Intersections: Booze goes underground in Glendale

This is the first of a two-part series.

October 30, 2013|By Liana Aghajanian
  • Liana Aghajanian, columnist. Photographed on Monday, August 26, 2013.
Liana Aghajanian, columnist. Photographed on Monday,… (Roger Wilson / Staff…)

Prohibition in the United States began in January 1920, when the 18th Amendment essentially banned the production, transport and sale of alcohol.

A highly controversial issue, the 13-year-long ban saw the rise of organized crime and corruption and hundreds of thousands of speakeasies, establishments that sold alcohol illegally. It wasn't until 1933 that the ban was repealed by the 21st Amendment, bringing alcohol back to the masses.

During the dry period in the United States, L.A.'s underground tunnels served as secret passageways to basement-based speakeasies, where illegal booze was abundant. The 96-year-old San Antonio Winery, founded in 1917, survived prohibition by producing wine for church services.

Much is known about underground life during Prohibition in L.A. Eighty years after the alcohol ban was repealed, it's interesting to look back at what took place in the booming city of Glendale during the dry spell.

Before Prohibition, Glendale was already a dry town, though the Crescenta Valley was an isolated, ideal location for moonshiners to thrive.
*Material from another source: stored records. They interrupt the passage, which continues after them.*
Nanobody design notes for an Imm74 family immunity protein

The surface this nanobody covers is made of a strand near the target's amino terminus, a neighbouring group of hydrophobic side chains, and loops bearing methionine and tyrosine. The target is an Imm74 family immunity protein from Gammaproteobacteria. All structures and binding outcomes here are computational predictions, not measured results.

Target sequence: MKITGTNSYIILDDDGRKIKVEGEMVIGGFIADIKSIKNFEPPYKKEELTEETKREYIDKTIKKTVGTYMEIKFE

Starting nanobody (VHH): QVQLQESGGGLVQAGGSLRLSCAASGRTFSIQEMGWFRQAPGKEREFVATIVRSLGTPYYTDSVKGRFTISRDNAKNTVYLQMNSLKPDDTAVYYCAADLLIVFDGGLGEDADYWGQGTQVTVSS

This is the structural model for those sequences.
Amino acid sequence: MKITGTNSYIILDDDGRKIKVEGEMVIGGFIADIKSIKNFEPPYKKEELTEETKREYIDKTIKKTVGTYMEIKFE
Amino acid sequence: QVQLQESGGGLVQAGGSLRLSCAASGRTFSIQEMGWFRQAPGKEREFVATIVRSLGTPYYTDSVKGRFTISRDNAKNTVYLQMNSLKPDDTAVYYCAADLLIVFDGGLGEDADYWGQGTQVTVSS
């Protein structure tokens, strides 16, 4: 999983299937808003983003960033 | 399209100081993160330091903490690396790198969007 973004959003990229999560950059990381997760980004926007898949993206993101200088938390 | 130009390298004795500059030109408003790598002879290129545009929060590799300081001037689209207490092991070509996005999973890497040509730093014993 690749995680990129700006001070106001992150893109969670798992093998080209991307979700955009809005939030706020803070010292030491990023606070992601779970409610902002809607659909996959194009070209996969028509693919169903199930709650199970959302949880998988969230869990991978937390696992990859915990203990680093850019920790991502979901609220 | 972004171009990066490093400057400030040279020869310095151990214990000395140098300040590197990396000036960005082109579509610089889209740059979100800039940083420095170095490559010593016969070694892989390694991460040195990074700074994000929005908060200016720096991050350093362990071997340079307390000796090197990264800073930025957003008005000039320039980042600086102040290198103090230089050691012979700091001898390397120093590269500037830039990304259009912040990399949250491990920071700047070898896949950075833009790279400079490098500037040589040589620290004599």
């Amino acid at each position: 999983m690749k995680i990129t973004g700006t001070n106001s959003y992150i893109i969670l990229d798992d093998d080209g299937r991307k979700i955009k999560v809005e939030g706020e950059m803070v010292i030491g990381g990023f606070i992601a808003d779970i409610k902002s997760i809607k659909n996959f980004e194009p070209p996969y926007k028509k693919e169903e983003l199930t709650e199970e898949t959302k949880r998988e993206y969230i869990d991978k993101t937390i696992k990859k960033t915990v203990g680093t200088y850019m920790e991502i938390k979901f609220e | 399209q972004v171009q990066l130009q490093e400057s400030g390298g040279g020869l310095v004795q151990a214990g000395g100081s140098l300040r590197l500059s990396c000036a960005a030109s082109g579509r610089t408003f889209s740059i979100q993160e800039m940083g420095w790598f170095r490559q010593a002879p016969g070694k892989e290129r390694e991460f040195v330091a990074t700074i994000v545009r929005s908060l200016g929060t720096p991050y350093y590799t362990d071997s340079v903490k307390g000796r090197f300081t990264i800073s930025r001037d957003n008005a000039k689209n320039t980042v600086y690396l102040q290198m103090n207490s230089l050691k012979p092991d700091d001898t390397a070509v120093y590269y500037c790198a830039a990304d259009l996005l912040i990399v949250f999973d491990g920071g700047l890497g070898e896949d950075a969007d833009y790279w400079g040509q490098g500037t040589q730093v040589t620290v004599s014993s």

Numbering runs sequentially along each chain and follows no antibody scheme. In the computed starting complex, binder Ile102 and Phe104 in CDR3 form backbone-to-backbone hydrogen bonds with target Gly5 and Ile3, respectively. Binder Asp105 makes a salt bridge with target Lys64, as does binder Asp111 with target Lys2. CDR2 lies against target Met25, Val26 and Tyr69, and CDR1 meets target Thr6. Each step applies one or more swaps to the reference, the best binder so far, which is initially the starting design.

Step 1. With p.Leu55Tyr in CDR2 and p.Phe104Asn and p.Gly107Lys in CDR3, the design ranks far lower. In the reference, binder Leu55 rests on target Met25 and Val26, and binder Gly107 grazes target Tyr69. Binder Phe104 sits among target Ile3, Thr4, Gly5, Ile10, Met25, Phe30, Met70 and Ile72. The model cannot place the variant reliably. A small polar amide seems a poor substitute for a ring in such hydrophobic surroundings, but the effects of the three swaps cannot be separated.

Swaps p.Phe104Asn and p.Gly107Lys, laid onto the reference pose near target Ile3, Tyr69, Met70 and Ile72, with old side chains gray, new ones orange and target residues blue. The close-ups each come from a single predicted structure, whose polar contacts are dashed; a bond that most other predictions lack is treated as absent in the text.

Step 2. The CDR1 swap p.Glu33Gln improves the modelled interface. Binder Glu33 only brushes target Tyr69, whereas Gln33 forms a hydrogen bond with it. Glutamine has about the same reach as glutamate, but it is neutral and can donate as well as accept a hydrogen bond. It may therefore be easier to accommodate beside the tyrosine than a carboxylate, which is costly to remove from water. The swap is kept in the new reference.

According to a December 1958 article in the Glendale News-Press, the Casa Verdugo Café, on North Brand Boulevard, was located outside the city limits and flourished, serving wine.

When Prohibition was repealed, Dave Burton, owner of Dave Burton's Café, on Broadway — reputed to have had the first cocktail bar in the city — is quoted as saying he took in $17 on the first day, with whiskey selling at 10 cents a shot and beer from 10 to 15 cents.

Speakeasies were common in the area, as were arrests. Several photos from the '20s show Prohibition busts in Glendale.

In one instance, beverage producer Comalt Co. Inc. was raided by the Glendale Police Department in March 1928.

A large amount of bootlegger paraphernalia was found, including caskets and large aluminum cans, which members of the police department proudly posed with in one photo. In another, federal agents are shown dumping 5-gallon cans of illegal whiskey onto Ocean View Boulevard in Montrose, in front of what is now the Glendale Police Department's substation.

Perhaps the most scandalous piece of Glendale's Prohibition history comes in the form of a September 1921 article in the Los Angeles Times, which describes the arrest of four young men, members of the Christian Endeavor convention, who were charged with "having drunk to excess."